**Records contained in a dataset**
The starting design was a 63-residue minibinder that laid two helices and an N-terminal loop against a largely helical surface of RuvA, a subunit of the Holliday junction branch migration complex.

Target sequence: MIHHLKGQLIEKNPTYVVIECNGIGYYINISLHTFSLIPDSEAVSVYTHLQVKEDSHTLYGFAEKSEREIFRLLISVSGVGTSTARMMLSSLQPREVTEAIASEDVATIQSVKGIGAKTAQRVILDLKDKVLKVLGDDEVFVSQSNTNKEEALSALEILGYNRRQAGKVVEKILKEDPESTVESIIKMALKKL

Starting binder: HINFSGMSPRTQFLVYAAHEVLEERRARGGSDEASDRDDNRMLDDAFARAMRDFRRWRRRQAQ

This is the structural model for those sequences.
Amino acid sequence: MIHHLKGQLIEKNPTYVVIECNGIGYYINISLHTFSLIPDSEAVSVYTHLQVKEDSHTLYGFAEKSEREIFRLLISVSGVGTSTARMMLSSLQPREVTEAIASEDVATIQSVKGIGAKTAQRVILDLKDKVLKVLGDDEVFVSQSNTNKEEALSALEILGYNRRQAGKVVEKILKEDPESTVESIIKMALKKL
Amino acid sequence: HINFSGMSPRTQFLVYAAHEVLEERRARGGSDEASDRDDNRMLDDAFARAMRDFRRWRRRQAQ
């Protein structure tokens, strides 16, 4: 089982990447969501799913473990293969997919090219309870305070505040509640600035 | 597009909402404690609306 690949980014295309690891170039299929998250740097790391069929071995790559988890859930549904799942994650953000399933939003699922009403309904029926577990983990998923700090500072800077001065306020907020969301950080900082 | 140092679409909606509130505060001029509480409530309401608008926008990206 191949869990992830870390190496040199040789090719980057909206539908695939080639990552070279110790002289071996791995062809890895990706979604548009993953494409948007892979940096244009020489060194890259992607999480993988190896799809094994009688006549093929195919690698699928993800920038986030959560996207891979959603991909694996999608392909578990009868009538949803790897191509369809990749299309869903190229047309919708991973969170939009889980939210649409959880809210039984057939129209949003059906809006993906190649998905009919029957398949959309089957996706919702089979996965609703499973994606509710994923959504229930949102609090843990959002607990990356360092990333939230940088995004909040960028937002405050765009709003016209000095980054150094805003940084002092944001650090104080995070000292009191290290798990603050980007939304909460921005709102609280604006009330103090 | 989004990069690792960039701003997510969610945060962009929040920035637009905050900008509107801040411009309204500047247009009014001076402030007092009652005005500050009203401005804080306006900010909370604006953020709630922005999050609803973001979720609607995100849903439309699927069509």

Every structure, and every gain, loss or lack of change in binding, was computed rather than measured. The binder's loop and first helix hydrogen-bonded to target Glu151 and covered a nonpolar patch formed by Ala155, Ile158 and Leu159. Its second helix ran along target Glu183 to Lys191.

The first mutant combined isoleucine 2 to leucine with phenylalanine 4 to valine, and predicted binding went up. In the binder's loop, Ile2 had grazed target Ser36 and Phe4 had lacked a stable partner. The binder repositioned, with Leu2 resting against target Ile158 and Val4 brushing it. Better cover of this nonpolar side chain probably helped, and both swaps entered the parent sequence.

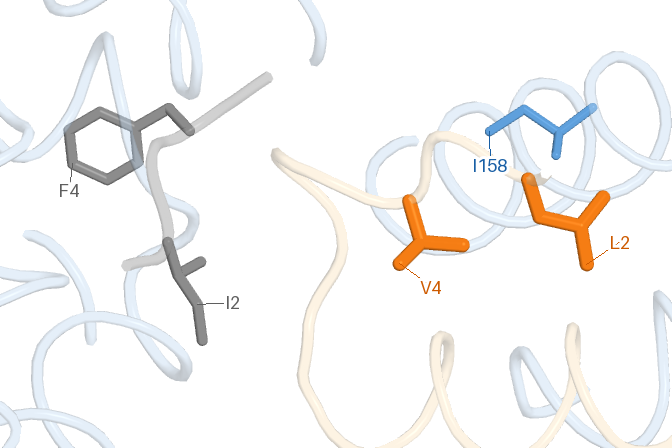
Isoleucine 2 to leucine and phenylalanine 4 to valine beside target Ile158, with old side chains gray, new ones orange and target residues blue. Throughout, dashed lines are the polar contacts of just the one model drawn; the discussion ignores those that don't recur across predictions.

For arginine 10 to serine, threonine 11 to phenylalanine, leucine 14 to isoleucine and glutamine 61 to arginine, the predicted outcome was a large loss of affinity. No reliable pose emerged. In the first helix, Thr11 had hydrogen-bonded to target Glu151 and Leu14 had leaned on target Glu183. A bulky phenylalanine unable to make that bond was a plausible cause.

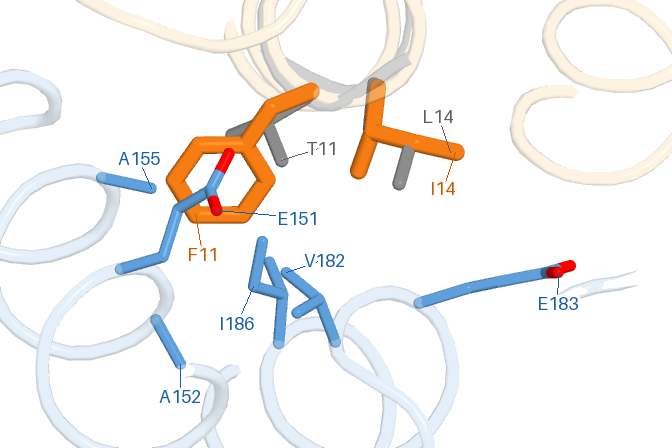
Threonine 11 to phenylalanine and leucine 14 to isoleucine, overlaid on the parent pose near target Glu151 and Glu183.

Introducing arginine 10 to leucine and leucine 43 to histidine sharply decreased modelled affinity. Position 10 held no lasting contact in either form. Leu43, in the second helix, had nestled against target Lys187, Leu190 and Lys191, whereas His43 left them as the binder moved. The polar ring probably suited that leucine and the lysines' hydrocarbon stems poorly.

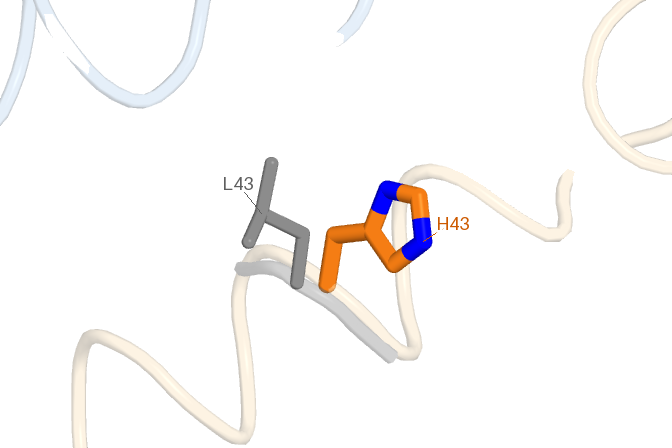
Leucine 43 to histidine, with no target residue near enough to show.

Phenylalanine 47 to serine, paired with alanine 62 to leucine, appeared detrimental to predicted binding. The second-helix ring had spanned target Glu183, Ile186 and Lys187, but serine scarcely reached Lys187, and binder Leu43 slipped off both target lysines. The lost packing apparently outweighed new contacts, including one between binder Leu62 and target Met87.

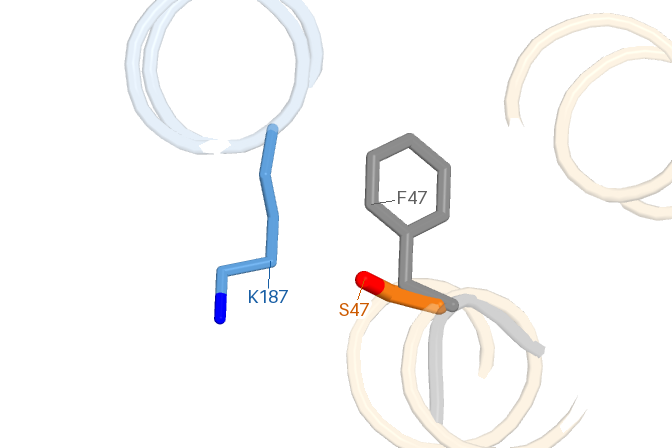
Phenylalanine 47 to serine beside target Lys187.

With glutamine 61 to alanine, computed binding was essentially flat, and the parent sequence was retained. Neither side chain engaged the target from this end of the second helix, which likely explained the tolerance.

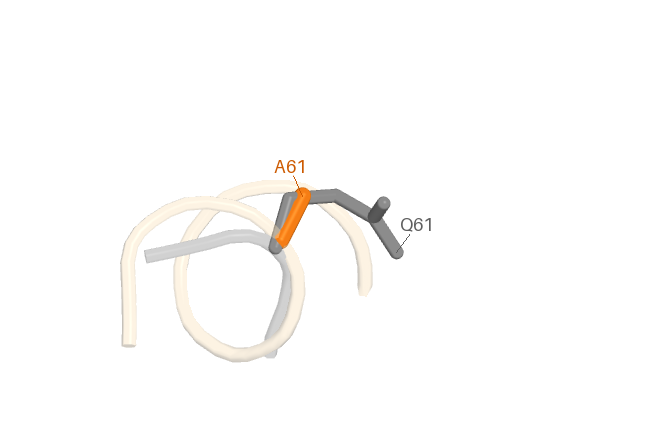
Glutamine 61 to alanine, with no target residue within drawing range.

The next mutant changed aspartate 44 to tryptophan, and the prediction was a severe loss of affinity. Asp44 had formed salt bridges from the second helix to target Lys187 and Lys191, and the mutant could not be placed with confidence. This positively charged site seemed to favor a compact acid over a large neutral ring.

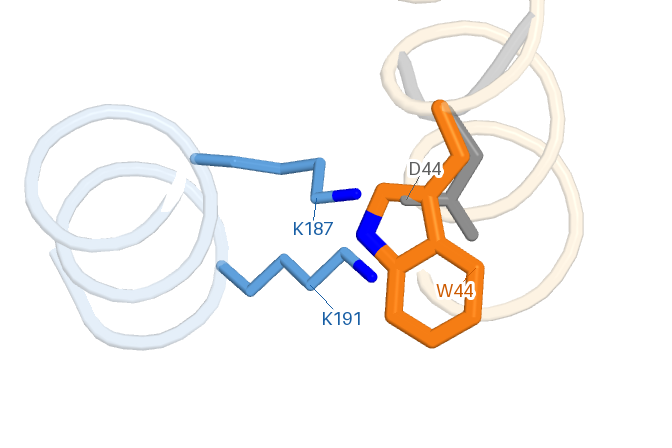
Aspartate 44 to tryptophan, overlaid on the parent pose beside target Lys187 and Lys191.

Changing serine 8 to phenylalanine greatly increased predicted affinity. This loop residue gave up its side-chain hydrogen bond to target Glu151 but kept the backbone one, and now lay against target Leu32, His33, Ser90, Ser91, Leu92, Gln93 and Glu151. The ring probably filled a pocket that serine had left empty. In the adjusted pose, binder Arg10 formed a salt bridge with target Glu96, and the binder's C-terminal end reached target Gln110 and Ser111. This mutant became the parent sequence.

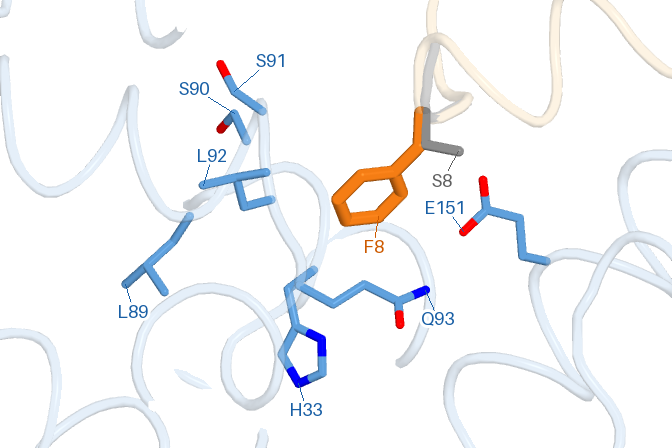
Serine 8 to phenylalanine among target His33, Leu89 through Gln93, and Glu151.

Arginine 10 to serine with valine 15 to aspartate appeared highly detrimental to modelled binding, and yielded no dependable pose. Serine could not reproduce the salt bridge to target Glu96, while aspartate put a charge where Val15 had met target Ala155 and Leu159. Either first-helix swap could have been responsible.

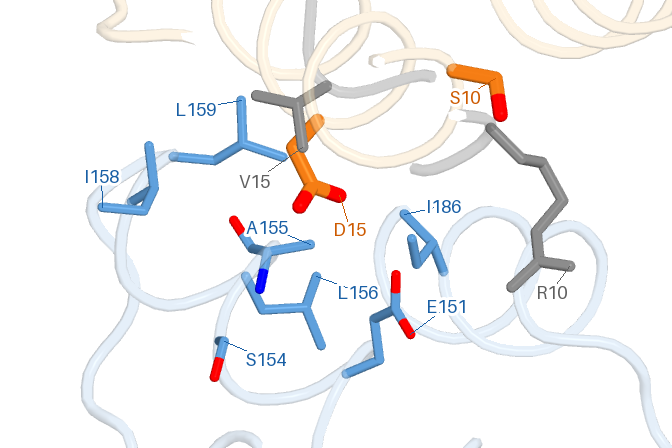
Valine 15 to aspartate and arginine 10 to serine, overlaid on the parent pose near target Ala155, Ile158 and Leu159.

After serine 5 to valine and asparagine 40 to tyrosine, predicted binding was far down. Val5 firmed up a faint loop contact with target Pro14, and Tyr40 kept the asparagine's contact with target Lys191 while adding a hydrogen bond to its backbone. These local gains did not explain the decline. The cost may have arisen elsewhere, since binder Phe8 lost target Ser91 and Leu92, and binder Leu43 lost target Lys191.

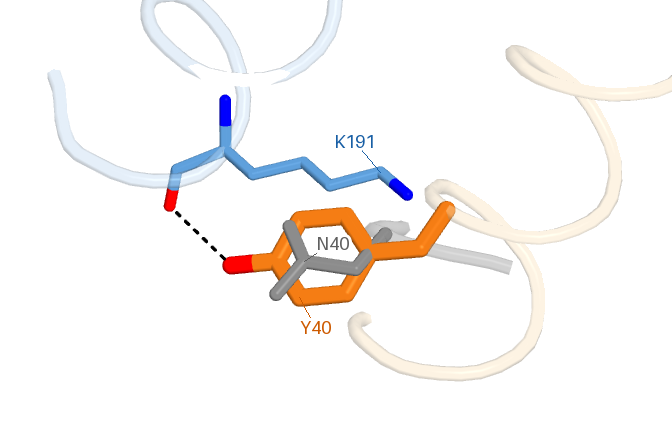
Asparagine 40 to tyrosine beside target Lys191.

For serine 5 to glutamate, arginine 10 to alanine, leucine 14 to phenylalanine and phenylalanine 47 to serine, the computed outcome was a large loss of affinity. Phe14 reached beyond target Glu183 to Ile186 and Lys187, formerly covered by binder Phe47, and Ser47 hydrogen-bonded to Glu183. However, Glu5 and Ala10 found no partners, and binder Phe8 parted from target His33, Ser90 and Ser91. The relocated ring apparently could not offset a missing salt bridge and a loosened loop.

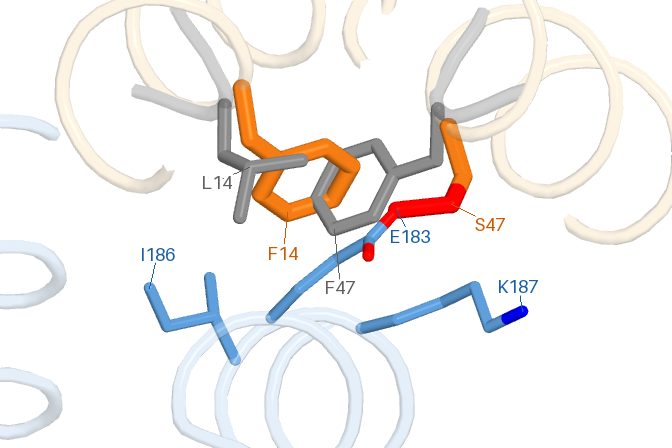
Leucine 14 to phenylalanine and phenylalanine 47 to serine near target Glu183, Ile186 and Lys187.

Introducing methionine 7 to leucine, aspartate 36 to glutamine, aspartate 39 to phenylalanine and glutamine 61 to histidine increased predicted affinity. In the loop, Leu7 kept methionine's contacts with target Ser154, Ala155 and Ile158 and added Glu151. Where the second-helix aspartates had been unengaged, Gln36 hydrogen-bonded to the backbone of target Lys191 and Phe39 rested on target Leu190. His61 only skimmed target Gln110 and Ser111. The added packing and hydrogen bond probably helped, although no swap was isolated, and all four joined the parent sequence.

**Problem to solve**
Within the entries above, give again exactly the lines starting at the one that contains "For serine 5" and ending at the one that contains "Leucine 14 to phenylalanine and phenylalanine 47 to serine near", leaving out the pictures.

**Written answer**
For serine 5 to glutamate, arginine 10 to alanine, leucine 14 to phenylalanine and phenylalanine 47 to serine, the computed outcome was a large loss of affinity. Phe14 reached beyond target Glu183 to Ile186 and Lys187, formerly covered by binder Phe47, and Ser47 hydrogen-bonded to Glu183. However, Glu5 and Ala10 found no partners, and binder Phe8 parted from target His33, Ser90 and Ser91. The relocated ring apparently could not offset a missing salt bridge and a loosened loop.

Leucine 14 to phenylalanine and phenylalanine 47 to serine near target Glu183, Ile186 and Lys187.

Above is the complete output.